За этим ироническим комизмом кроется грустная истина: вложив свои заветные мысли в ирреальные, проецируемые уста, Цыбулевский высказался по поводу извечной горечи социального положения поэта.
А уж заодно сделал среднесрочный, но постепенно сбывающийся прогноз и о собственной поэтической судьбе…
78
Ведь в одном настоящем сюжет невозможен, для его построения необходимо «как минимум» прошлое. Настоящее, доподлинное – и есть «лепет голубиный» (см. эпиграф).
79
Поэзия (особенно лирическая), в отличие от прозы, обречена на монологичность (в терминологии М. И. Бахтина).
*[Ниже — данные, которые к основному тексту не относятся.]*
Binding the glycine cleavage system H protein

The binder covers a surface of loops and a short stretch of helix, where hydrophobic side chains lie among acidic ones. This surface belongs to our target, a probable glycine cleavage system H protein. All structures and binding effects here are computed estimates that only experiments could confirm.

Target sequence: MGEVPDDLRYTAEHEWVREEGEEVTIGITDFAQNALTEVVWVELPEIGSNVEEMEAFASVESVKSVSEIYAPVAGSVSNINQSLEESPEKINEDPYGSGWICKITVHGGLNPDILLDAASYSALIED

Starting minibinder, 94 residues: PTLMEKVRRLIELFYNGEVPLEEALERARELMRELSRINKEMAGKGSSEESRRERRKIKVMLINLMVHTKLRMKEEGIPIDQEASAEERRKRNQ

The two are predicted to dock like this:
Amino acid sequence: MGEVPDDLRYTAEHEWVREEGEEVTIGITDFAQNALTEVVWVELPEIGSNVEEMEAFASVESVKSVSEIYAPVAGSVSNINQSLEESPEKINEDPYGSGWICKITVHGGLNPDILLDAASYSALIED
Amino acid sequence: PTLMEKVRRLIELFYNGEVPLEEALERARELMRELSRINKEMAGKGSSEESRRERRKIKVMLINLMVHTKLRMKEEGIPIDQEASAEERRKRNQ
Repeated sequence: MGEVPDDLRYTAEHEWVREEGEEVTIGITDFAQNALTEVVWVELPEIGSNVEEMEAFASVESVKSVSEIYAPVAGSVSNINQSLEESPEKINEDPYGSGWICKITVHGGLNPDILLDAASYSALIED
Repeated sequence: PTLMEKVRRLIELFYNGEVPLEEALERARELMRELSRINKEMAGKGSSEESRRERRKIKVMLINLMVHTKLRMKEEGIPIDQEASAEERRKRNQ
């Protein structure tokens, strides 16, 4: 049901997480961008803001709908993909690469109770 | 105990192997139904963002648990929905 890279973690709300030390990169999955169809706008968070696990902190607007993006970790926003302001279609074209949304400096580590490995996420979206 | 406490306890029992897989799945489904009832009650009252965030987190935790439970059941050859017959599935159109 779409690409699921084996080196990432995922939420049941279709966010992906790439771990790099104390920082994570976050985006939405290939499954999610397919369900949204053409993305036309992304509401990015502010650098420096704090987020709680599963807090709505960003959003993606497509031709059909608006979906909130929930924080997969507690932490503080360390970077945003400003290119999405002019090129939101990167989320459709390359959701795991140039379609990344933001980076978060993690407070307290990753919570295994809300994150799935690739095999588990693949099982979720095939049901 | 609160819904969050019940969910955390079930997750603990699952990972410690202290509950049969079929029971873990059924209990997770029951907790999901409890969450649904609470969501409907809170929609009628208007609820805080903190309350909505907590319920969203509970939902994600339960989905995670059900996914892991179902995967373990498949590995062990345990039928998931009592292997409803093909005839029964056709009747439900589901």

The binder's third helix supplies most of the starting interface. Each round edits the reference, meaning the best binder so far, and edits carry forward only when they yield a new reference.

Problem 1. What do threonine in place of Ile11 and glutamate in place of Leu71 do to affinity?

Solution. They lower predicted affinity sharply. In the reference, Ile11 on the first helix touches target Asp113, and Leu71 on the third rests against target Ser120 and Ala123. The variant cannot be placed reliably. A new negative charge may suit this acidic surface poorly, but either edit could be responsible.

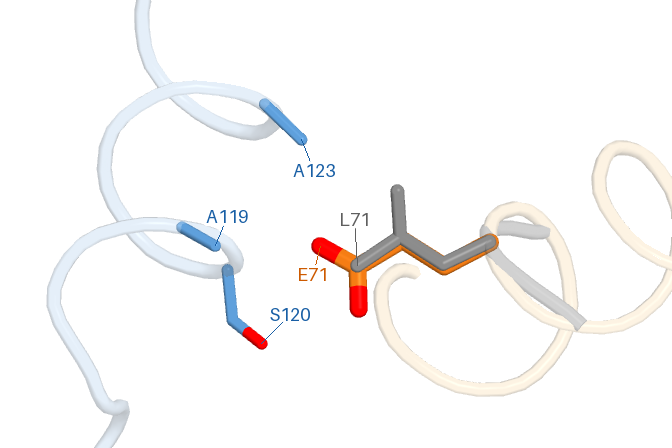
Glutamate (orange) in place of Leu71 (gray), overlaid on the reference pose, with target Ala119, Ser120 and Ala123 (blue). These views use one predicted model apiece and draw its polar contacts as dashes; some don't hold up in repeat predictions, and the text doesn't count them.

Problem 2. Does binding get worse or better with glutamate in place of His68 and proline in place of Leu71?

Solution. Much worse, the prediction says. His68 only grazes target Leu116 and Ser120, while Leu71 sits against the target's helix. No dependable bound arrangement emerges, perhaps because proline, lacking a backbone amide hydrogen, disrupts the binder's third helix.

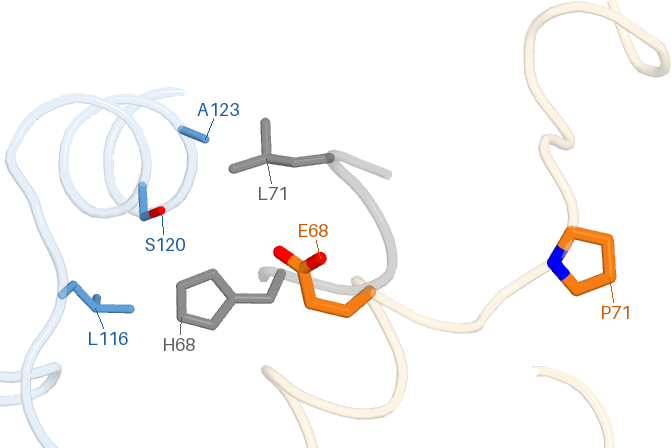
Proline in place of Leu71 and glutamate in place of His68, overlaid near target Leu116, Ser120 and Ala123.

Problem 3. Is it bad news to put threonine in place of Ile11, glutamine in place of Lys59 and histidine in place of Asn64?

В редчайших случаях она проявляет, так сказать, диалогичность: так, весь «Евгений Онегин» пронизан как бы двойным светом авторского мироотношения – через «призму» («магический кристалл») Онегина и через «призму» Татьяны (но и недаром Пушкин назвал эту вещь романом в стихах).
80
Небольшой трактир.
81
Тут, тоскуя о прошлом, Цыбулевский проявляет себя истым современником настоящего, ему и дела нет, что когда-то и для кого-то керосин был тем же самым, что для него пластмасса. Интересно, что у Б. Ахмадулиной пластмасса трактуется как бездушный символ современности («ассортимент пластмасс» в ее «антикварном магазине»).
82
Чугурети (от турецкого «чугур» – овраг, склон горы) – квартал Тбилиси. С 1820-х гг. был районом городских горшечников, что сохранилось в топонимике некоторых улиц.
83
Тархун (эстрагон) – популярнейшая специя, трава из семейства полынных (рынок бестархунный – пустой, никакой).
84
Всего в сорок с чем-то лет – ощущение уже прожитой жизни все время сопровождало Цыбулевского!